* _Data shown_
==========

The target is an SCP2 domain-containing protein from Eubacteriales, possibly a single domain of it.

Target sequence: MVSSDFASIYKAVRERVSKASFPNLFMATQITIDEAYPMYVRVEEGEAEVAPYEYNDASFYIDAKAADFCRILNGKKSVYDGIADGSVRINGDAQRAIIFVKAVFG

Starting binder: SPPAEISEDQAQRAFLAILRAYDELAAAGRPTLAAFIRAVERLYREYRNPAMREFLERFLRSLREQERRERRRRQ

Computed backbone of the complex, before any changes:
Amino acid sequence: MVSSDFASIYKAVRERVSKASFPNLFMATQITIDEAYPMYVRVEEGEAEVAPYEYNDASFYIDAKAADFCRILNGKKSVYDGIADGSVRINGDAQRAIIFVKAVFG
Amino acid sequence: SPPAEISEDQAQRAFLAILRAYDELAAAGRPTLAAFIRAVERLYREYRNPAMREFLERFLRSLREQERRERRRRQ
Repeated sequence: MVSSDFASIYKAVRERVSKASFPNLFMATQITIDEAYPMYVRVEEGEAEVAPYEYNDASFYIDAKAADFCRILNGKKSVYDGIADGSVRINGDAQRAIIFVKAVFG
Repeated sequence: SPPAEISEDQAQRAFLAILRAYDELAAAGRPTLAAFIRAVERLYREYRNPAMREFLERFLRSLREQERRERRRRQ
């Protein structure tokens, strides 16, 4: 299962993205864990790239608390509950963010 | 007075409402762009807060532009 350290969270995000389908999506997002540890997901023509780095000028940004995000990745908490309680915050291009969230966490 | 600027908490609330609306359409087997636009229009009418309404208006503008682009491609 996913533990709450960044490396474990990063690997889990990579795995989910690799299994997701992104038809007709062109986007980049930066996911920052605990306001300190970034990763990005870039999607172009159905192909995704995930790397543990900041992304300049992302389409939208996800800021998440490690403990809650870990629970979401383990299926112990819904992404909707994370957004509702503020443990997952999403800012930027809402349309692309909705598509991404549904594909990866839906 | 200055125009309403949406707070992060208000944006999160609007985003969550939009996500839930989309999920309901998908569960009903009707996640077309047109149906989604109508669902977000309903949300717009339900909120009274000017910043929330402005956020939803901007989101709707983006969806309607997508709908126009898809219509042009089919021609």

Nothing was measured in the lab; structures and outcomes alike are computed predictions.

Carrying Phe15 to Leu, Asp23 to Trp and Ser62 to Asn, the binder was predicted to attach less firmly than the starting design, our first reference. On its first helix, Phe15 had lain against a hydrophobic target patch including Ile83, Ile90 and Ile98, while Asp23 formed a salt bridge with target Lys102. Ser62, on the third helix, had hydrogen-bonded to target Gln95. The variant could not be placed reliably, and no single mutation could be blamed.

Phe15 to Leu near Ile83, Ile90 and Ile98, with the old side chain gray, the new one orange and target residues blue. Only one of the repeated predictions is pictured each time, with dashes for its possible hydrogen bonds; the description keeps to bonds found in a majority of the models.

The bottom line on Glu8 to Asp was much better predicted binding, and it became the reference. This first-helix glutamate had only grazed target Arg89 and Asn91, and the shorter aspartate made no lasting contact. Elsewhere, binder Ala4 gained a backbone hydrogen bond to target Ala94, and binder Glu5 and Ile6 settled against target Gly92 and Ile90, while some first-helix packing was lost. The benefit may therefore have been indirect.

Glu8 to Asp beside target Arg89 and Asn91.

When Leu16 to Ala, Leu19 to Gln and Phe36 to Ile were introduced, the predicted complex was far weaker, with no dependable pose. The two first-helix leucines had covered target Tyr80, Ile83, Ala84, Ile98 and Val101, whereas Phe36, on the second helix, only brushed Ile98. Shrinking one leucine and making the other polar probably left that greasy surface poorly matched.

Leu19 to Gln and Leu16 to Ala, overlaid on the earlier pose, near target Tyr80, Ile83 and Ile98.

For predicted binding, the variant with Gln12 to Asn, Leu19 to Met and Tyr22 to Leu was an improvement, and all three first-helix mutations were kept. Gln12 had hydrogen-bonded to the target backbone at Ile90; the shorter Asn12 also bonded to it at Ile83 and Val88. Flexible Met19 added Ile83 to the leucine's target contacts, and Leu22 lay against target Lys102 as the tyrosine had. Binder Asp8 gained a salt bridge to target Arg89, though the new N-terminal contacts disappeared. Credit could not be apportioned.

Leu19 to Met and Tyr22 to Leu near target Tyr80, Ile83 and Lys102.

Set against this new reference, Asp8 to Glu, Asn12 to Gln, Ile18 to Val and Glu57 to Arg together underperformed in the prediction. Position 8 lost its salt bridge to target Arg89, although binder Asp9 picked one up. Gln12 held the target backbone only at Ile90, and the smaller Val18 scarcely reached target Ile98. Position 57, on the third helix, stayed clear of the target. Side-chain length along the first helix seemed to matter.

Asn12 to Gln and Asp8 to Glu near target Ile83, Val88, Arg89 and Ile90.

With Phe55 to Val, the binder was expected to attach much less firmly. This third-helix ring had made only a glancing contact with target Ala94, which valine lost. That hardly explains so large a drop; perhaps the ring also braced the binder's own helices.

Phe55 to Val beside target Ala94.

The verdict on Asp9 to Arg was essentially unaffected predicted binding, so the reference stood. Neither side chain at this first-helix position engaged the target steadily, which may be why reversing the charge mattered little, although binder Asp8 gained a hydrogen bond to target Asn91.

==========

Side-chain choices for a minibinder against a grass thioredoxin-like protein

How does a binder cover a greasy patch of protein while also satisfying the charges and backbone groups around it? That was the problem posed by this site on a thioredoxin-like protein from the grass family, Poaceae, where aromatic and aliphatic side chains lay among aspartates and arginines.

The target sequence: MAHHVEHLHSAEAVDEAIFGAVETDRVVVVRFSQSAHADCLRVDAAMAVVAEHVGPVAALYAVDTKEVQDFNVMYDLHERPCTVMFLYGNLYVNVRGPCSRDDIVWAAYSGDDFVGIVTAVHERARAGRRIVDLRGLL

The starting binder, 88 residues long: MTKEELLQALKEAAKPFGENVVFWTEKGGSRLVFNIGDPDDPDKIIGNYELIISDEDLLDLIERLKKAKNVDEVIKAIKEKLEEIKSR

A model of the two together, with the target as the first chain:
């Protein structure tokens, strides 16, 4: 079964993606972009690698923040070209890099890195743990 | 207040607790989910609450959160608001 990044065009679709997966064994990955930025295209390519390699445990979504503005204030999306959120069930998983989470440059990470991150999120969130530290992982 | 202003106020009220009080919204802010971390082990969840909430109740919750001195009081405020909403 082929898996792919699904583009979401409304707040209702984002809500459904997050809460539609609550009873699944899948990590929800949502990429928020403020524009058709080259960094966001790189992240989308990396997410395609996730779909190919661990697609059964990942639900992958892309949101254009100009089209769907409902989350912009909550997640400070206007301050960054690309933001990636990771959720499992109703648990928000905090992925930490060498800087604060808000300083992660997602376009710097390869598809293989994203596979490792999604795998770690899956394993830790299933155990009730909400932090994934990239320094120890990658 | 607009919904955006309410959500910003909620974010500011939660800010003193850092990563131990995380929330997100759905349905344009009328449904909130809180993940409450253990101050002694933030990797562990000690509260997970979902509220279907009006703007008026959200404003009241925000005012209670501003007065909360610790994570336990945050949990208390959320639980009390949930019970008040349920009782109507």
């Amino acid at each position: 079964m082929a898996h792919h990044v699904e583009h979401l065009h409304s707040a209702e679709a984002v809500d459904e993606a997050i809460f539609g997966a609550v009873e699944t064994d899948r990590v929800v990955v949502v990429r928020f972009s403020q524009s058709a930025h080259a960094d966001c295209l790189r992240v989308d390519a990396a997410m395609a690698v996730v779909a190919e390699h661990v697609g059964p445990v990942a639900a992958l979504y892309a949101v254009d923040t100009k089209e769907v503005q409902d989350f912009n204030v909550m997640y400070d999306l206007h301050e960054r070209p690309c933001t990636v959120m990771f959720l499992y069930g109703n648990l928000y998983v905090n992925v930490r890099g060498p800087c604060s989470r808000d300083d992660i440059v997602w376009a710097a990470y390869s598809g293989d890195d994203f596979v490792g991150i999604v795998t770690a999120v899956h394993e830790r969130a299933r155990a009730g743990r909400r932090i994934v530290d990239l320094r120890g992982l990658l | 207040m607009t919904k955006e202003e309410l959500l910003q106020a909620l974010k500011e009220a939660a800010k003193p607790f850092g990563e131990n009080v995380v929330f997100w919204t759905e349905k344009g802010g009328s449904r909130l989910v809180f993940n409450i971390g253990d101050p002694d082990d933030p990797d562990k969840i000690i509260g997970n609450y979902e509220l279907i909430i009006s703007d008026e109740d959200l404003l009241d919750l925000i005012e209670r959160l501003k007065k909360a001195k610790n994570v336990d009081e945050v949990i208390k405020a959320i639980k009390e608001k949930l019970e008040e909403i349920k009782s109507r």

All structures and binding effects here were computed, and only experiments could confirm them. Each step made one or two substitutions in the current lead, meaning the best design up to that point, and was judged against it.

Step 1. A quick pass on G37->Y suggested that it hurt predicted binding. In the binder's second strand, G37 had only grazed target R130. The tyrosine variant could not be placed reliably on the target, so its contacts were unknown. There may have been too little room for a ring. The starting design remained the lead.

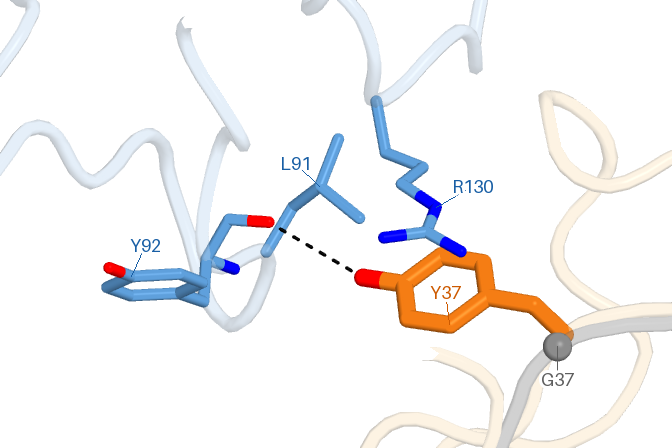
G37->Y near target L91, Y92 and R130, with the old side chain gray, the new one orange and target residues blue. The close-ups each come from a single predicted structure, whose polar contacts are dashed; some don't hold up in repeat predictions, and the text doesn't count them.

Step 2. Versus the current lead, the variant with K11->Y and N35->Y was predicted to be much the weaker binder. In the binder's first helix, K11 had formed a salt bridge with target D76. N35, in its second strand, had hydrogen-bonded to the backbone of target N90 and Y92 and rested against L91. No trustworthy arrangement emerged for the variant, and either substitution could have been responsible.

==========

* _Problem to work on_
Beginning with the line above that contains "All structures and" and finishing with the line that contains "G37->Y near target", print those lines exactly and only. Skip all pictures.

* _Response to this task_
All structures and binding effects here were computed, and only experiments could confirm them. Each step made one or two substitutions in the current lead, meaning the best design up to that point, and was judged against it.

Step 1. A quick pass on G37->Y suggested that it hurt predicted binding. In the binder's second strand, G37 had only grazed target R130. The tyrosine variant could not be placed reliably on the target, so its contacts were unknown. There may have been too little room for a ring. The starting design remained the lead.

G37->Y near target L91, Y92 and R130, with the old side chain gray, the new one orange and target residues blue. The close-ups each come from a single predicted structure, whose polar contacts are dashed; some don't hold up in repeat predictions, and the text doesn't count them.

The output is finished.